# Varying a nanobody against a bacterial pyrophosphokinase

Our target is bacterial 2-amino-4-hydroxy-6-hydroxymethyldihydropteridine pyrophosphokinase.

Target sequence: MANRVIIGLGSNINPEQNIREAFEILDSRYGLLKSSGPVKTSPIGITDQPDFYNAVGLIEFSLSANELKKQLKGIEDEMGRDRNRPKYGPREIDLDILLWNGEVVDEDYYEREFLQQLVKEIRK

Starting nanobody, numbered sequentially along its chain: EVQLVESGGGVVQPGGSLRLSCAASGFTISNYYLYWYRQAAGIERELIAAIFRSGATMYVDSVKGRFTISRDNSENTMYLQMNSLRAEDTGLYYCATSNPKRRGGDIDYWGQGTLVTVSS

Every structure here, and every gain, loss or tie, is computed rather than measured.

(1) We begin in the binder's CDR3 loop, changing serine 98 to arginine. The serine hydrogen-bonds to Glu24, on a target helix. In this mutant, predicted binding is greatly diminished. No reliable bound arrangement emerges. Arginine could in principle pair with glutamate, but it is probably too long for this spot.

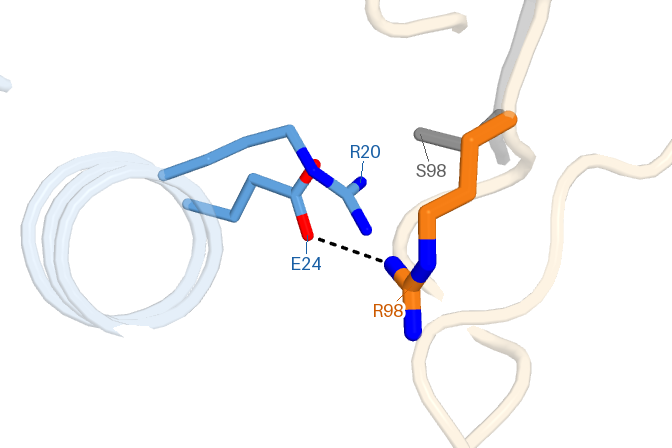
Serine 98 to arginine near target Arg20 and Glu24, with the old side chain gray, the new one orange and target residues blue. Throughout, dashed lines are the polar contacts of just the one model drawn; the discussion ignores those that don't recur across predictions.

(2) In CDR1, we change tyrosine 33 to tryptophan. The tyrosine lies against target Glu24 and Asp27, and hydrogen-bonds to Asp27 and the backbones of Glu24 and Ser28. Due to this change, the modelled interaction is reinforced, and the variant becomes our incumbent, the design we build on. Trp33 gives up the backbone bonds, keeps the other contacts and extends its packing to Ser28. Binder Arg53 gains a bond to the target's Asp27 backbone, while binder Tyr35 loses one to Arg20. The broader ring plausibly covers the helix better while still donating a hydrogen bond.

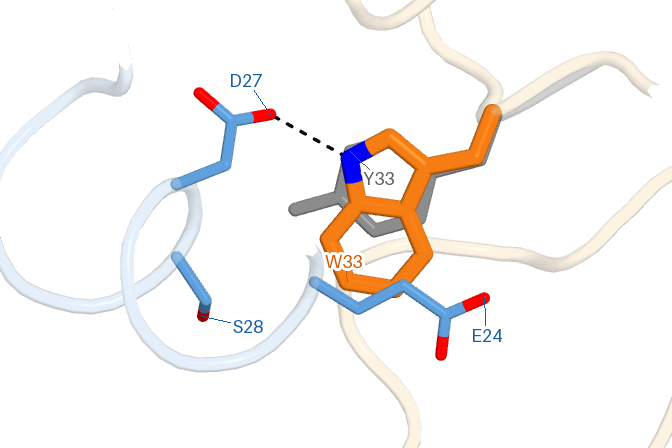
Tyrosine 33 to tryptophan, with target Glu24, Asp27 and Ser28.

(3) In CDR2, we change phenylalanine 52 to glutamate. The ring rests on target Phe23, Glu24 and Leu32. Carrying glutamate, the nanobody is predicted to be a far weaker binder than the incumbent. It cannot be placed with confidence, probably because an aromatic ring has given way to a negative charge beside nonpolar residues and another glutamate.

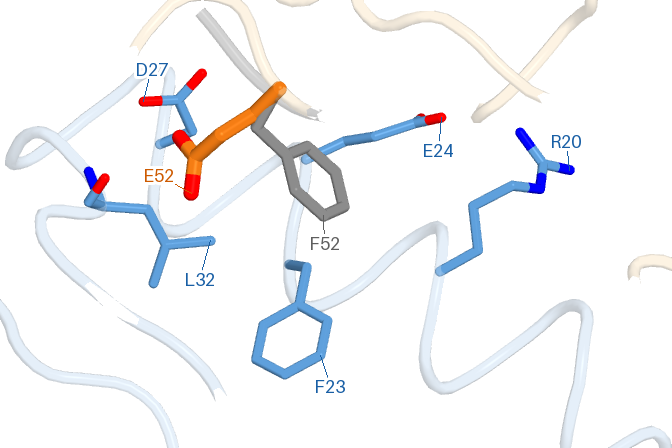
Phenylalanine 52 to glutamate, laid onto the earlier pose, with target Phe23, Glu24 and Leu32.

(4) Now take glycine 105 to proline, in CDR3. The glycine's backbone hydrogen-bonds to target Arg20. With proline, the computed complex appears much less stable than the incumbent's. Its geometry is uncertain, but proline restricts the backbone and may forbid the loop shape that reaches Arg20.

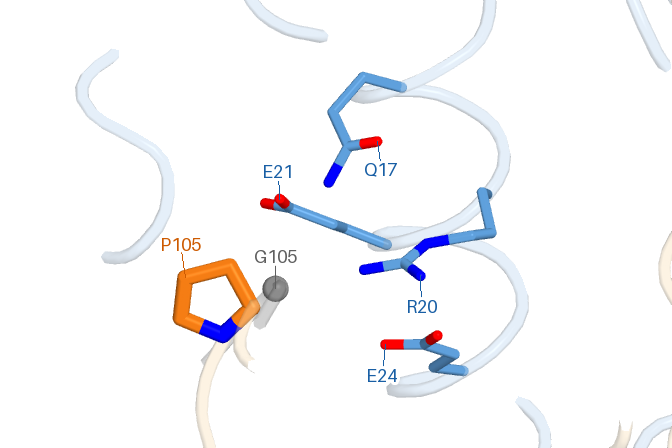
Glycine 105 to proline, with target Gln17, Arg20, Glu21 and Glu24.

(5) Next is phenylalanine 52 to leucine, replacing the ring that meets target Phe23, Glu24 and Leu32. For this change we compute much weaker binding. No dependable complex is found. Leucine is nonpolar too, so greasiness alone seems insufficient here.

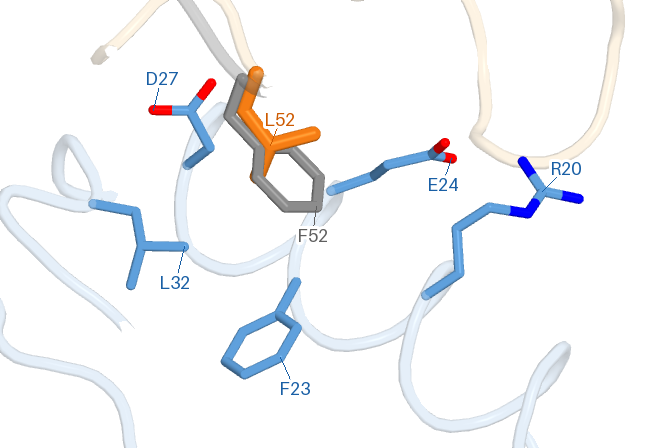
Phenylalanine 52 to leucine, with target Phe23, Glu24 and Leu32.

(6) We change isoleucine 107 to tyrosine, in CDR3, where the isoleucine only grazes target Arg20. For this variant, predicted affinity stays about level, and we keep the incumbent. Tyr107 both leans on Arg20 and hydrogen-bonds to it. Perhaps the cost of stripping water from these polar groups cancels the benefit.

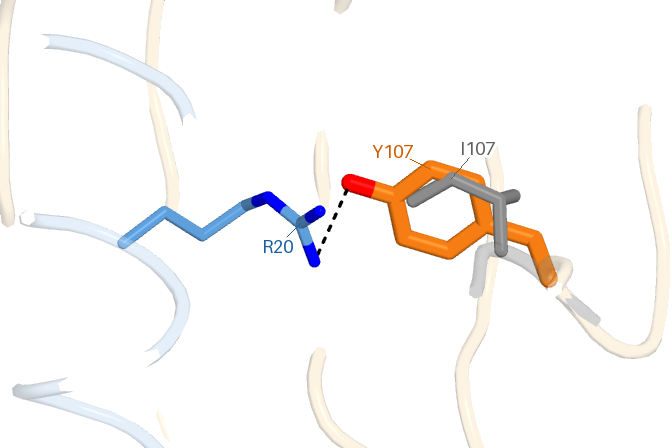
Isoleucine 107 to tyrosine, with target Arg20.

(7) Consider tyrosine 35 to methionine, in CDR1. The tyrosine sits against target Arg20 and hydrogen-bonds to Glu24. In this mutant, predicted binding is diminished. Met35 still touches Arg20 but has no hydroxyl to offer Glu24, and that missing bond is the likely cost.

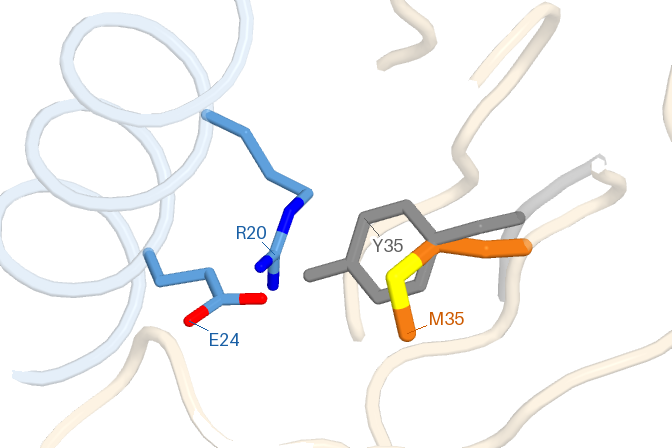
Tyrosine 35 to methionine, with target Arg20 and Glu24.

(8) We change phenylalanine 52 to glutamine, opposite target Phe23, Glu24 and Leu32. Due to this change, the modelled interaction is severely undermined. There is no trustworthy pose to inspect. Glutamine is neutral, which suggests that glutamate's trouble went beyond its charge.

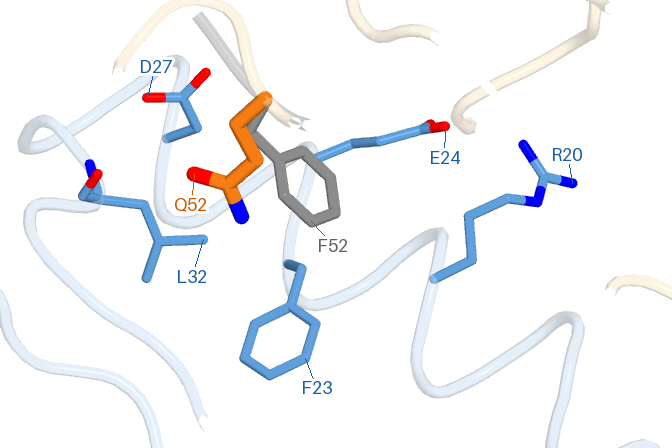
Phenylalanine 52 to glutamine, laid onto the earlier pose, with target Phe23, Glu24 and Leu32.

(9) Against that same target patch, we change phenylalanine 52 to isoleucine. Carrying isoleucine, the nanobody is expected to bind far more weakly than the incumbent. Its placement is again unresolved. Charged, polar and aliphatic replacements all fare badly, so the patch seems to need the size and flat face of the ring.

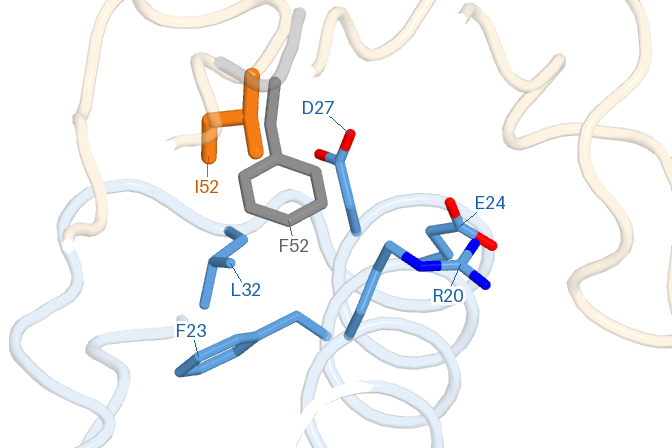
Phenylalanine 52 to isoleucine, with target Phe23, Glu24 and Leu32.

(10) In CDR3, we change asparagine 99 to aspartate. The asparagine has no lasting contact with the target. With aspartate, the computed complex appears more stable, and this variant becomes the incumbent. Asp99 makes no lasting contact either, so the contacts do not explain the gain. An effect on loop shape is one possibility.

___

Lines containing the string "earlier" are the ones to copy from the entries above.

> _TASK OUTPUT_:
Phenylalanine 52 to glutamate, laid onto the earlier pose, with target Phe23, Glu24 and Leu32.
Phenylalanine 52 to glutamine, laid onto the earlier pose, with target Phe23, Glu24 and Leu32.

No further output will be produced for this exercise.